Twitter’s Group DMs are the Internet’s best new secret meeting place


Twitter’s Group DMs are the Internet’s best new secret meeting place

Yesterday Twitter unleashed its long-awaited group DM feature. You can finally have private multi-person conversations on Twitter.

While many of those discussions will be quick one-off chats about various subjects, like where to meet for lunch or which sports team will win Super Bowl (go sports team!), the new feature opens up a new way for Twitter users to interact without having to sign up for another social network or actually be friends on Facebook.

Groups like the one started by Daily Dot writer Selena Larson probably started popping up as soon as people got access to the new feature (it’s rolling out over the next few weeks).
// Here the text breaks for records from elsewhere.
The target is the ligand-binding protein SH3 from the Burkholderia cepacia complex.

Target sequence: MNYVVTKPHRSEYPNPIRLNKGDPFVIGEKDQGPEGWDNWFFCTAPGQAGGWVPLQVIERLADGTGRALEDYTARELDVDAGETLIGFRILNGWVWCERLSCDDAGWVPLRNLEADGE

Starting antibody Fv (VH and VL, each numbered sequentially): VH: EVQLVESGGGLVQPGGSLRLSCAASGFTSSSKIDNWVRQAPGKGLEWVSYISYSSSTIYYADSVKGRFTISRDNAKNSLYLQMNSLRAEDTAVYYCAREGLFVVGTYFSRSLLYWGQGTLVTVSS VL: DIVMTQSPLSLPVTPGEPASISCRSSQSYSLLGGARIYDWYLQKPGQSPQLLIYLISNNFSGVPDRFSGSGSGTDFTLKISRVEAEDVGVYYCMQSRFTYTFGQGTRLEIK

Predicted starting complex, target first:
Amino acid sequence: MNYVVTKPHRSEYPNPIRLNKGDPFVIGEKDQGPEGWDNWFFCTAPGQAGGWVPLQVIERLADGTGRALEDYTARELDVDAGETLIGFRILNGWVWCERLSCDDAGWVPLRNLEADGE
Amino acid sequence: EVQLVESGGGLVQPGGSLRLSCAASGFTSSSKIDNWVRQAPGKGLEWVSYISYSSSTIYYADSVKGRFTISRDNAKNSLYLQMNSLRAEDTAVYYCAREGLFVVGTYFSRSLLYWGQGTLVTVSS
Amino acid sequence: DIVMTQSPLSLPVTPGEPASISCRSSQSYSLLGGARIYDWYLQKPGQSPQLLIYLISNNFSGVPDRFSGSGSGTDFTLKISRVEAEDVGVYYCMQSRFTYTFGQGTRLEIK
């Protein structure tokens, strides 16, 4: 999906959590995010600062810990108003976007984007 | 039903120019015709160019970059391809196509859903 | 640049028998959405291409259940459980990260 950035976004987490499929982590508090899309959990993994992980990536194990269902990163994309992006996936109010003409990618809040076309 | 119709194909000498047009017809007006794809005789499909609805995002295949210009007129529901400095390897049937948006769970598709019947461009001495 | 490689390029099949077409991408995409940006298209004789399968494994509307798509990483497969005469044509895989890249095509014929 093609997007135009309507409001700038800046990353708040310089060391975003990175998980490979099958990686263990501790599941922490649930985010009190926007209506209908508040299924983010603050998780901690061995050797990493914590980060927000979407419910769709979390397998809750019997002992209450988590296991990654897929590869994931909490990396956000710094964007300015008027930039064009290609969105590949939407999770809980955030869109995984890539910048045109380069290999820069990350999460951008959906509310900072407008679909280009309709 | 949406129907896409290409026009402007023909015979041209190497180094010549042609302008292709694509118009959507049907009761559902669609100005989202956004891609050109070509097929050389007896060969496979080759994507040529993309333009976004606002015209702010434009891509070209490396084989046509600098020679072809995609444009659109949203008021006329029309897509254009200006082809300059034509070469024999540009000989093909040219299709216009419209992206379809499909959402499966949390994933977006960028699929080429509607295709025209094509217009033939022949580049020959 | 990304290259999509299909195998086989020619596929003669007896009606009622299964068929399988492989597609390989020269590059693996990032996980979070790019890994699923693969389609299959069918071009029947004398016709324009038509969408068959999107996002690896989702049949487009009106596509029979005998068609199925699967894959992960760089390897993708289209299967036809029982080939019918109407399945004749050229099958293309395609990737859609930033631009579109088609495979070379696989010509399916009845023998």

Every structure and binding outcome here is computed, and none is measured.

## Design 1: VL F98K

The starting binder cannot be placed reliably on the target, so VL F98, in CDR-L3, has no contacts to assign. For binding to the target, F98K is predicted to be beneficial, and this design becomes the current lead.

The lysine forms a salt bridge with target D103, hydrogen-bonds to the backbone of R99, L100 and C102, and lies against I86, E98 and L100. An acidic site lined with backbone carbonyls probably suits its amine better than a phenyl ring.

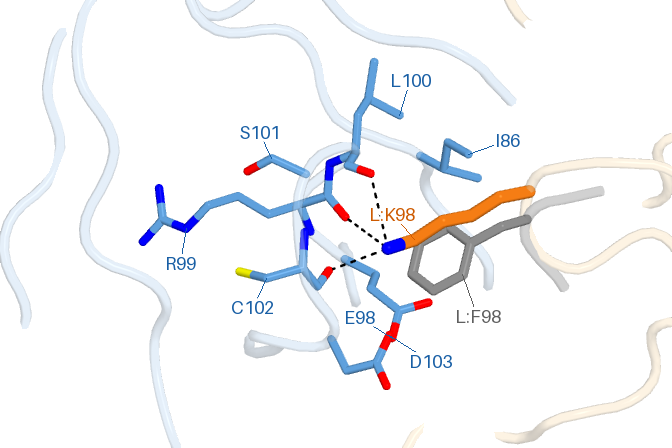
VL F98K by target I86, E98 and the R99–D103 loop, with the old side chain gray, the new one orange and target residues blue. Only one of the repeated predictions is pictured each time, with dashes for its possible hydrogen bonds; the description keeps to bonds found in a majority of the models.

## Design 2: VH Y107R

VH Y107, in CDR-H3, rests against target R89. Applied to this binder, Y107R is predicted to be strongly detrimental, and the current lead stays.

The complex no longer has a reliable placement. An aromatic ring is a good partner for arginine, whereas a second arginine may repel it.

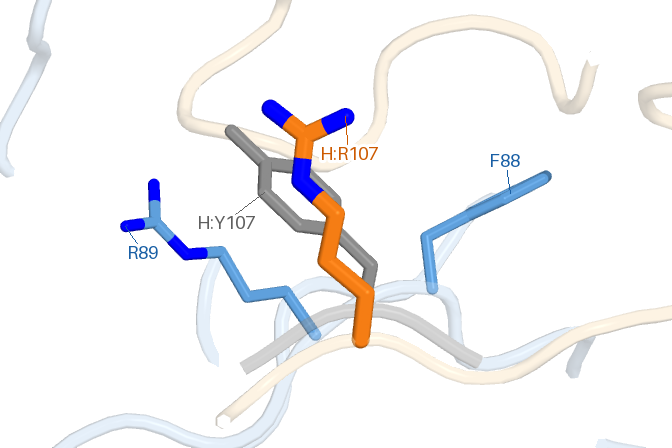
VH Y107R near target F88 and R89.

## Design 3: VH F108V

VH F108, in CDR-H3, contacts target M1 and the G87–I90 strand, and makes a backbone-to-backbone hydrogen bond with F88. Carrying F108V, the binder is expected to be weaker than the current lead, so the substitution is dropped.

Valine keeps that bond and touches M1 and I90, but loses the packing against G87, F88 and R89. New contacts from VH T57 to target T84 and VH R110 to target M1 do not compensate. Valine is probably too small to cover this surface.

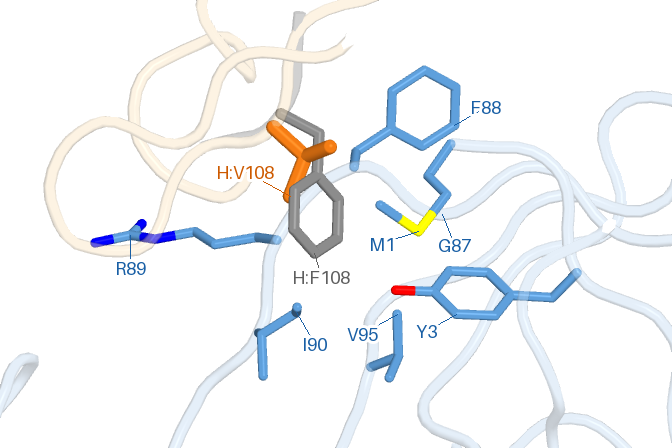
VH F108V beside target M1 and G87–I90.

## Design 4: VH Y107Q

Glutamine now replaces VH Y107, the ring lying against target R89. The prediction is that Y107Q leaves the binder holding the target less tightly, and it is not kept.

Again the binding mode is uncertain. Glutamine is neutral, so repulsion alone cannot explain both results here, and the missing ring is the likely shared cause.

I know a few ladies that joined the group and while I’m not privy to the conversations (no guys allowed), the ladies that are partaking seem to enjoy the ability to chat within a platform that use all day without having to deal with unwanted individuals jumping into their conversation.
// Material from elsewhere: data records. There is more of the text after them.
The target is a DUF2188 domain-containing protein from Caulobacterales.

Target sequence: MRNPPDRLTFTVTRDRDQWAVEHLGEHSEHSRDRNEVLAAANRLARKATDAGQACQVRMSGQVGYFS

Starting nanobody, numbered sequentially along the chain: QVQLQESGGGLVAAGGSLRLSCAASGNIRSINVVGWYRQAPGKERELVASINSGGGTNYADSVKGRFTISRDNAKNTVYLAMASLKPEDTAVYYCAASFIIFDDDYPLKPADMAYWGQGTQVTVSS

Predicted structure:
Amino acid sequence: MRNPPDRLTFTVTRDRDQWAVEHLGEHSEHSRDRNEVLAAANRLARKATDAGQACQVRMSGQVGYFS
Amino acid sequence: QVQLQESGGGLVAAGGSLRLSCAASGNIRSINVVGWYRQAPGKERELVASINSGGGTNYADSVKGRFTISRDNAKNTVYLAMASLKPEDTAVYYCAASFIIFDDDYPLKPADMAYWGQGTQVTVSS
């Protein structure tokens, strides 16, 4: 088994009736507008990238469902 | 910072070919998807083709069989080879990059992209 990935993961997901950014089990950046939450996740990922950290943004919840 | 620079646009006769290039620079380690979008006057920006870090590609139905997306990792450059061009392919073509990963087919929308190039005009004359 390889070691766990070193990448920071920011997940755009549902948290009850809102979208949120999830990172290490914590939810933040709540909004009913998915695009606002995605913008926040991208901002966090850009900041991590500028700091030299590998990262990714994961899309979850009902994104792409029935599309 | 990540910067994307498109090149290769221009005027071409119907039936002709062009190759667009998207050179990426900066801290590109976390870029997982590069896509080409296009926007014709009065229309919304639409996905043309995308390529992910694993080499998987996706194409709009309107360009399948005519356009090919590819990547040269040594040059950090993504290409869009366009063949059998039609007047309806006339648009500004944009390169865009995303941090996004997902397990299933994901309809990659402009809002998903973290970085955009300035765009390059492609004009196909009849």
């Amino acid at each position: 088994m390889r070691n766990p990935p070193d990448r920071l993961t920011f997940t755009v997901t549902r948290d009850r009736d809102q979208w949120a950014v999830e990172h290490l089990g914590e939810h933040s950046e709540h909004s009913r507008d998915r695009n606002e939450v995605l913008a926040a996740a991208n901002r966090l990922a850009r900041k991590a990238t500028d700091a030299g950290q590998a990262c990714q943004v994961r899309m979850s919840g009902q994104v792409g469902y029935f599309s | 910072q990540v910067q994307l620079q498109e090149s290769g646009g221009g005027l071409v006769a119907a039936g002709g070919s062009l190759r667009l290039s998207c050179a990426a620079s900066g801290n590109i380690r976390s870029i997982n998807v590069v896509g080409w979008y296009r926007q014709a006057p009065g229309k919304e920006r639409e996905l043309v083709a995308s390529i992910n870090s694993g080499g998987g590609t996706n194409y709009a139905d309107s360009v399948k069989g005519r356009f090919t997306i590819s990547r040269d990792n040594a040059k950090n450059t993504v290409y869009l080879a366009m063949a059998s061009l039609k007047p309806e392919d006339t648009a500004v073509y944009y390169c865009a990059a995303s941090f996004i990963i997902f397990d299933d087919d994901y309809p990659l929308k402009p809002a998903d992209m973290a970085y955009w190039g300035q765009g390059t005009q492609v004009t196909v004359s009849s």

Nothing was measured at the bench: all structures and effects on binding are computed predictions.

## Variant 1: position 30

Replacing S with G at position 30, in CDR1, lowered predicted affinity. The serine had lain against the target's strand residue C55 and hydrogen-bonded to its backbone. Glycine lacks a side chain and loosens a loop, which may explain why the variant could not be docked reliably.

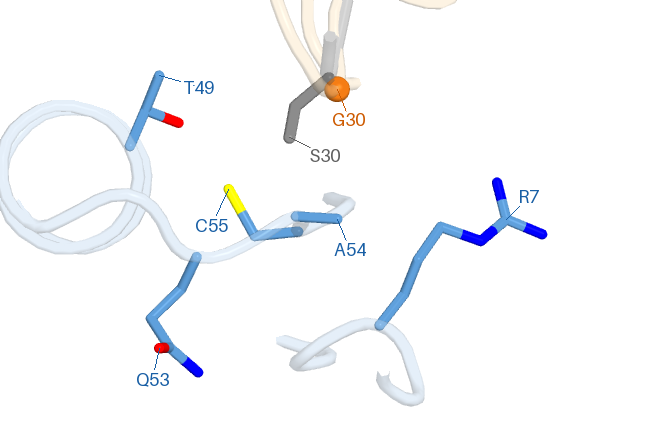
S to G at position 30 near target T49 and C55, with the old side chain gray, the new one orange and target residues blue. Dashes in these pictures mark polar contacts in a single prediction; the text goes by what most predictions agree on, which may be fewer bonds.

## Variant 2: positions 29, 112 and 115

Maybe they’re all friends on Facebook. But maybe they’re not. The bar to adding a friend on Twitter is much lower than Facebook. Facebook is for family and close friends, but Twitter is different.

You follow people on Twitter not because you know them necessarily, but because you find them interesting. Maybe they share the same attitudes about topics you hold dear to your heart. Maybe you’re a fan of their work. Sometimes you talk back to those people and they talk back to you and conversation happens and OMG, that person you thought was unapproachable is talking to me right now (you might screw that up by the way).

That’s the magic of Twitter. It brings you together with people you may not have otherwise talked too. Now you can add that Twitter friend to a room with others and have a conversation without worry of others jumping into the conversation.

In the 1990s I was a huge fan of Aol and IRC chatrooms. I lived in a small town and these chat rooms introduced me to people all over the world. Artists, hackers, criminals and just regular people that happened to have a modem attached to their computer all chatted until the sun came up.

Invariably I would end up in the same rooms talking to the same people night after night. We weren’t friends per say, but we chatted about topics we cared about.

Then the Internet changed. With Friendster, MySpace and finally Facebook, it wasn’t about making new friends, it was about finding old friends and connecting digitally to current friends. Your connections expand but your circle of friends doesn’t.

Twitter is different. It expands your network with new people that you might never meet in real life. Adding a place on the network for people to talk privately as a group, that’s huge. I’ve started my own secret groups. You might start your own secret group. Maybe you’ll keep it under wraps, maybe you’ll shout it to the world.